[Start of Attachment]
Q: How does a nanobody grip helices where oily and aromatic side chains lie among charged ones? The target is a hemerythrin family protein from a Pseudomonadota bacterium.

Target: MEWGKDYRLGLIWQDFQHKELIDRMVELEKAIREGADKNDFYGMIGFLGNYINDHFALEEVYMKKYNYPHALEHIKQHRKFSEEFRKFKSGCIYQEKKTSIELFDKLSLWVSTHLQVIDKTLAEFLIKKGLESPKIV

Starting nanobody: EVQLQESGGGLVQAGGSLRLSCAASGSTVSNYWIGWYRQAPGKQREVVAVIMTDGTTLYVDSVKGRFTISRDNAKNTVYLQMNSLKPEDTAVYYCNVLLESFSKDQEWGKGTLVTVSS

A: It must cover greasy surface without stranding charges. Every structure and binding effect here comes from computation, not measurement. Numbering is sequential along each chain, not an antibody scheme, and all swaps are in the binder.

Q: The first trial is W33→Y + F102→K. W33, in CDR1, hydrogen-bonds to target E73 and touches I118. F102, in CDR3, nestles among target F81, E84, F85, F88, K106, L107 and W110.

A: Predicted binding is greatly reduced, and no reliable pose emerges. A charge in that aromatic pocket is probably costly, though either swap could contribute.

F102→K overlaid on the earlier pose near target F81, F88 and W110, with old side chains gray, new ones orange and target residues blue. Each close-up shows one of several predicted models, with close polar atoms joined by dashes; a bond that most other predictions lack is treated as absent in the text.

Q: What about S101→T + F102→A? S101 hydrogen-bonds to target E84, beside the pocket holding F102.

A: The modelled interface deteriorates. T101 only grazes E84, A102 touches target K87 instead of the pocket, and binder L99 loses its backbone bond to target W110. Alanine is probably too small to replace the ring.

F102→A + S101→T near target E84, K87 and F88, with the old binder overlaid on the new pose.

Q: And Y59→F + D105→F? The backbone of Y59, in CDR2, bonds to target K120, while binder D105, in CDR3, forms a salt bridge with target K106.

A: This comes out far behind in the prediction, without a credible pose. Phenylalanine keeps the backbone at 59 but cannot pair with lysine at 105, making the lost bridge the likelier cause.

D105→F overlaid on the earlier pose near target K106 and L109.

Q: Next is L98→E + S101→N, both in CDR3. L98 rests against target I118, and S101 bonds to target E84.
[End of Attachment]
▶ Work item
Among the entries, find every line holding "ones" and return it.

▶ Exercise answer
Q: How does a nanobody grip helices where oily and aromatic side chains lie among charged ones? The target is a hemerythrin family protein from a Pseudomonadota bacterium.
F102→K overlaid on the earlier pose near target F81, F88 and W110, with old side chains gray, new ones orange and target residues blue. Each close-up shows one of several predicted models, with close polar atoms joined by dashes; a bond that most other predictions lack is treated as absent in the text.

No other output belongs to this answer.